The combination of the electronic networks and sophisticated biometrics will increasingly give air travelers a great deal of control in handling their travel needs, as well as checking and boarding, and including baggage handling at the airport.
While this increases passenger convenience, it also improves airline productivity and costs.
And thus we may have good reason to feel optimistic about the future of our industry. But it is equally obvious that there is no shortage of challenges.
The industry may be recovering from the last economic crisis – but its financial situation remains somewhat fragile.
Our past experience has shown that we continue to fail to learn how to manage through every economic crisis, and unless we do better, the financial situation of the airline industry will not improve.
The drive to increase market share continues to fuel the tendency for the whole industry to provide far too much capacity.
Which brings much pressure to bear on the commercial people who are expected to react on short notice and fill that capacity – without any significant deterioration of the yield!
How does anyone develop a sensible long-term commercial strategy, when the pressure to meet next month’s revenue targets and bottom line objectives can become all-consuming?
As the saying goes …:
“When you got many alligators biting at your ass, it’s hard to remember that you came in to clean the swamp.”
Thus, it seems to me that in the foreseeable future, the battles for the customer will be as fierce as ever.
There is no room for complacency. Keeping ahead of the game will continue to require much ingenuity.

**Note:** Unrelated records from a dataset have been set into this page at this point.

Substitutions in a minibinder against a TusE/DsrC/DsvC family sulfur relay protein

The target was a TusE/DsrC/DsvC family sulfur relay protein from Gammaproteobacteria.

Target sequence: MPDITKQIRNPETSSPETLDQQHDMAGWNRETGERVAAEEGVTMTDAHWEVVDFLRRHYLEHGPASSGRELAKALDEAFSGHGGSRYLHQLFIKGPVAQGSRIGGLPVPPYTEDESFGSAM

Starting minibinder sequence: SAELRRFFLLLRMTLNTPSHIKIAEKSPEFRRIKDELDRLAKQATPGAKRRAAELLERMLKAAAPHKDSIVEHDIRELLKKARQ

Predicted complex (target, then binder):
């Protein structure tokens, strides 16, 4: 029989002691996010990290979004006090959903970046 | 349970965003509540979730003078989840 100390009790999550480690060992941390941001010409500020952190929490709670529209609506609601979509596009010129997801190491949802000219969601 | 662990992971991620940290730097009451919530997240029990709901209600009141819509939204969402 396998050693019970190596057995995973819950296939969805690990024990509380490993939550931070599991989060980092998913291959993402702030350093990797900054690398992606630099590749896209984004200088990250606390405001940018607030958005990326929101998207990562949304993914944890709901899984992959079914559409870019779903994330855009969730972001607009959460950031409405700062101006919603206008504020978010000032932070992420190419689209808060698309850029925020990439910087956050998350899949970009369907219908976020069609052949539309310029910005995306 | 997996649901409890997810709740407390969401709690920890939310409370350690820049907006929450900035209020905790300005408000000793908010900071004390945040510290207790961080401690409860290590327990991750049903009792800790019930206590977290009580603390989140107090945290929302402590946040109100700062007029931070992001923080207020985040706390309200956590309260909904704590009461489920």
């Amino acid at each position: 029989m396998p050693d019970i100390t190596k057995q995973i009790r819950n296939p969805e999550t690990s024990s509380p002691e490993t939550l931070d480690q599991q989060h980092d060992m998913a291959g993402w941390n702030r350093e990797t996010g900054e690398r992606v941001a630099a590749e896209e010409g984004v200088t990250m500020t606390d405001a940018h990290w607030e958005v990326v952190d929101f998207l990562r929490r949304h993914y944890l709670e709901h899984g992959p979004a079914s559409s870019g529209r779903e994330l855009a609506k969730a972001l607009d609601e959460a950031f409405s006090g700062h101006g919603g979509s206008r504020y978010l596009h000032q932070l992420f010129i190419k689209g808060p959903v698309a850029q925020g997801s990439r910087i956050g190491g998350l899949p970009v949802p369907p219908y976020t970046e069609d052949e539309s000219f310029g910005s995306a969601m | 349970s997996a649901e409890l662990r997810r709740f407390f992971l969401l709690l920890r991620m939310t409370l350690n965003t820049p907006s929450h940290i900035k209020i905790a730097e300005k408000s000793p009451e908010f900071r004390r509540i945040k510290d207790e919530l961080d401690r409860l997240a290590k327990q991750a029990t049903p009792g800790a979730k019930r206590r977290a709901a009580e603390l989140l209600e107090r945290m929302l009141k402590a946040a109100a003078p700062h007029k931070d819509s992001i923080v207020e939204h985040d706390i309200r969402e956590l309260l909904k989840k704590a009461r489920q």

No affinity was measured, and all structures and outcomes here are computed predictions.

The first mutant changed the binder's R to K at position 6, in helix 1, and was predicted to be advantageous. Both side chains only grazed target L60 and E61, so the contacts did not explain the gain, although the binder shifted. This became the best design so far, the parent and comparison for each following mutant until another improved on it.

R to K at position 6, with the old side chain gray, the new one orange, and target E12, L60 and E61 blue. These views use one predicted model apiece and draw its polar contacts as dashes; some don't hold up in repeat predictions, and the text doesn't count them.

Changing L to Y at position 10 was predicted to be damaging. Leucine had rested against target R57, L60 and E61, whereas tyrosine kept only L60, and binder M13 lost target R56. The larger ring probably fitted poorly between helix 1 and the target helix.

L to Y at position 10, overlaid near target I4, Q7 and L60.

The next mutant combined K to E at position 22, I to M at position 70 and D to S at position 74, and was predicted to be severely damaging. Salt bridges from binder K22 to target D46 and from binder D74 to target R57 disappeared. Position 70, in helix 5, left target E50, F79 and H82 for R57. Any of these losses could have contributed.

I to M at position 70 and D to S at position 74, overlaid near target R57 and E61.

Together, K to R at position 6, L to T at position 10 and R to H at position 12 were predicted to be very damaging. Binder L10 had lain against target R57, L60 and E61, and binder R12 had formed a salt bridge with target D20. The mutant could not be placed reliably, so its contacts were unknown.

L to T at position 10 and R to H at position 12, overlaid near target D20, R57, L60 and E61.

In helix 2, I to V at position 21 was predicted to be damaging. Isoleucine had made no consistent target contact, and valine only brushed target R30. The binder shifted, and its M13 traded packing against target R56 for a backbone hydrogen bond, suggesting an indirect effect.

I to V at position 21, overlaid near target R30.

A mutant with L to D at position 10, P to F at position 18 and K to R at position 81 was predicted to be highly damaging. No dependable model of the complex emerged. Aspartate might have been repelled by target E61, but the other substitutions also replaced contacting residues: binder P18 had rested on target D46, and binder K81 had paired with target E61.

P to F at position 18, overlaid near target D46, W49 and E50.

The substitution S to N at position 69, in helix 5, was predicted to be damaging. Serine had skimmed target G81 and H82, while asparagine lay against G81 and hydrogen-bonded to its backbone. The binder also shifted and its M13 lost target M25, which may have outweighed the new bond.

Every sale is important and can count – as long as it generates an incremental contribution to the bottom line.
And of course, we should always remember that we are fundamentally a service industry, and that the human dimension is an important – indeed a central element – of the service we provide.

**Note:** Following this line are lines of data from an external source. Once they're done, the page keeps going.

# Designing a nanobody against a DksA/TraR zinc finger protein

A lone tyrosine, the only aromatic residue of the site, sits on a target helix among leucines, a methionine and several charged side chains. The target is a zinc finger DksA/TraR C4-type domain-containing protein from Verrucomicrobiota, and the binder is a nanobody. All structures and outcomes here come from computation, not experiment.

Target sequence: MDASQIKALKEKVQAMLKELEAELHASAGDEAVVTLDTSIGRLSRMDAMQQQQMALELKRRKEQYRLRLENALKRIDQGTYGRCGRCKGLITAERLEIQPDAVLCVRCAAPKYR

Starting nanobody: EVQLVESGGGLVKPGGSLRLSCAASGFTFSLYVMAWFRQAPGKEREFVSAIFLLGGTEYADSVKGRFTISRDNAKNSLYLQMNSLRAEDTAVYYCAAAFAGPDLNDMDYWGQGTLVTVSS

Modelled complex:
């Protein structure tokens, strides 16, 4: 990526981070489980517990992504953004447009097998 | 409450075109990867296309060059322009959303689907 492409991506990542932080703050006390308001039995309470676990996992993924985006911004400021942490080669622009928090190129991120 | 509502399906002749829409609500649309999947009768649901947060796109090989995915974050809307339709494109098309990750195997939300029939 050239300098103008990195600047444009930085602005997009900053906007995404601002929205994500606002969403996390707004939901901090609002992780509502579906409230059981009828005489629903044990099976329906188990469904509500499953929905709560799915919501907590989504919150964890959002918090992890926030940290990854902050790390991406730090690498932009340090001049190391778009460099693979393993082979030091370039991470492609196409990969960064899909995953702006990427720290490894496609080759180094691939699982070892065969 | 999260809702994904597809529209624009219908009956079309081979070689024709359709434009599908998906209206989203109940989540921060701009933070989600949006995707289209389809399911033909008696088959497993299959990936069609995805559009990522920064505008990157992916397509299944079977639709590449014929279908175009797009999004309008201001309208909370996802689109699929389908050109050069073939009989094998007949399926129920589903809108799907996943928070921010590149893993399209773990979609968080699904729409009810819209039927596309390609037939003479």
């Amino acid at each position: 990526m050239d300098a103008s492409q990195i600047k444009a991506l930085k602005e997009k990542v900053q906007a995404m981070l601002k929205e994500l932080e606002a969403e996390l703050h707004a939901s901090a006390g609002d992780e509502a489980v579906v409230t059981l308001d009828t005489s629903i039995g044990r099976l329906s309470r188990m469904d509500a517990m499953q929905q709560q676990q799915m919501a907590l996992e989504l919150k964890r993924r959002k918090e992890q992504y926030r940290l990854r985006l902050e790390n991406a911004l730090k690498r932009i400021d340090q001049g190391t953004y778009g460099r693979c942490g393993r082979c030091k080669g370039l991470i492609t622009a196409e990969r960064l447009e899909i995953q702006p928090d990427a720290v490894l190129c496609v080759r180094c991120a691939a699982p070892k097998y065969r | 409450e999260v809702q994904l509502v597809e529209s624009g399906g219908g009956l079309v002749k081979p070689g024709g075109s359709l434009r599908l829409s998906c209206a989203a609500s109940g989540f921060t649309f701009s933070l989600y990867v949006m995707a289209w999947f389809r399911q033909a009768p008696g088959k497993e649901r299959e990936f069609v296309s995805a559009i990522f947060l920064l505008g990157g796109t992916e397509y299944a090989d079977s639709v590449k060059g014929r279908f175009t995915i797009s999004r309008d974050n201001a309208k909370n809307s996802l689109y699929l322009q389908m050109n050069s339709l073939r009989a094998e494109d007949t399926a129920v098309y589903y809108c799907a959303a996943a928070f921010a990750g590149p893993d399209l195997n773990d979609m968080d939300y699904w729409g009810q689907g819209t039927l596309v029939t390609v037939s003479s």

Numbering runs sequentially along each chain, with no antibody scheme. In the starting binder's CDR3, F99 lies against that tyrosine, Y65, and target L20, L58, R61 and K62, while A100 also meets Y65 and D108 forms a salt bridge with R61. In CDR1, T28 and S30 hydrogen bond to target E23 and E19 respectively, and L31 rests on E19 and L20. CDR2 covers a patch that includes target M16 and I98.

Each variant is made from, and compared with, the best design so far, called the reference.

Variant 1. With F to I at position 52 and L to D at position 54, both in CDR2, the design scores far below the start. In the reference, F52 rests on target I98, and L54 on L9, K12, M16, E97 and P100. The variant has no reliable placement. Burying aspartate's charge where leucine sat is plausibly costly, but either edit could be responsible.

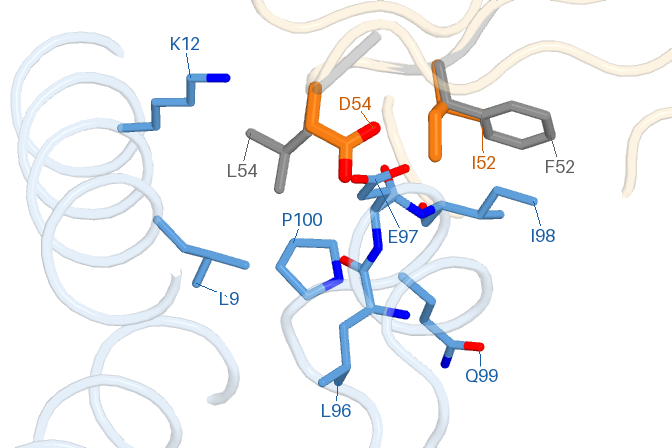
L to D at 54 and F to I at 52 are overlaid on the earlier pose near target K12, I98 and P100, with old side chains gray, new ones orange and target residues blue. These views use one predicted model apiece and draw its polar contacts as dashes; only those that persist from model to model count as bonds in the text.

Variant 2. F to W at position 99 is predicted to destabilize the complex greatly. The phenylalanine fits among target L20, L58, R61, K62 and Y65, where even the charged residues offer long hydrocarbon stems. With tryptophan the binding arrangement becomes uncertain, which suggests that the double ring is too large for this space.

Understanding your customer is fundamental, and having first hand knowledge – and relations – is invaluable.
The founders of the Ritz Hotel used to say:
“A complaint is an opportunity with a client.”
However, with passengers fully able to handle their own reservations, checking, boarding etc., we may be losing a very important personal contact.
Some airlines are compensating to some extent for this lack of personal contact by making extensive use of web-based social networks.
They are increasingly using “Twitter-like” networks to listen to what their customers have to say – and are also finding this social network to be a good way to promote their fare sales.
Versions of Facebook are likely to be used extensively to keep a personal contact with the traveler, and allow a platform for discussion.
Facebook is now reported to be the most used website by in-flight WiFi users.
Some airlines are also busy developing a variety of i-phone applications to deal directly with their clients.
Unlocking the full power of social media for travel application and services is the latest way of keeping in touch with the customer.
All of which simply adds one more important dimension contributing to the never-ending transformation of our aviation industry – and continuing to make it an exciting world in which to be involved.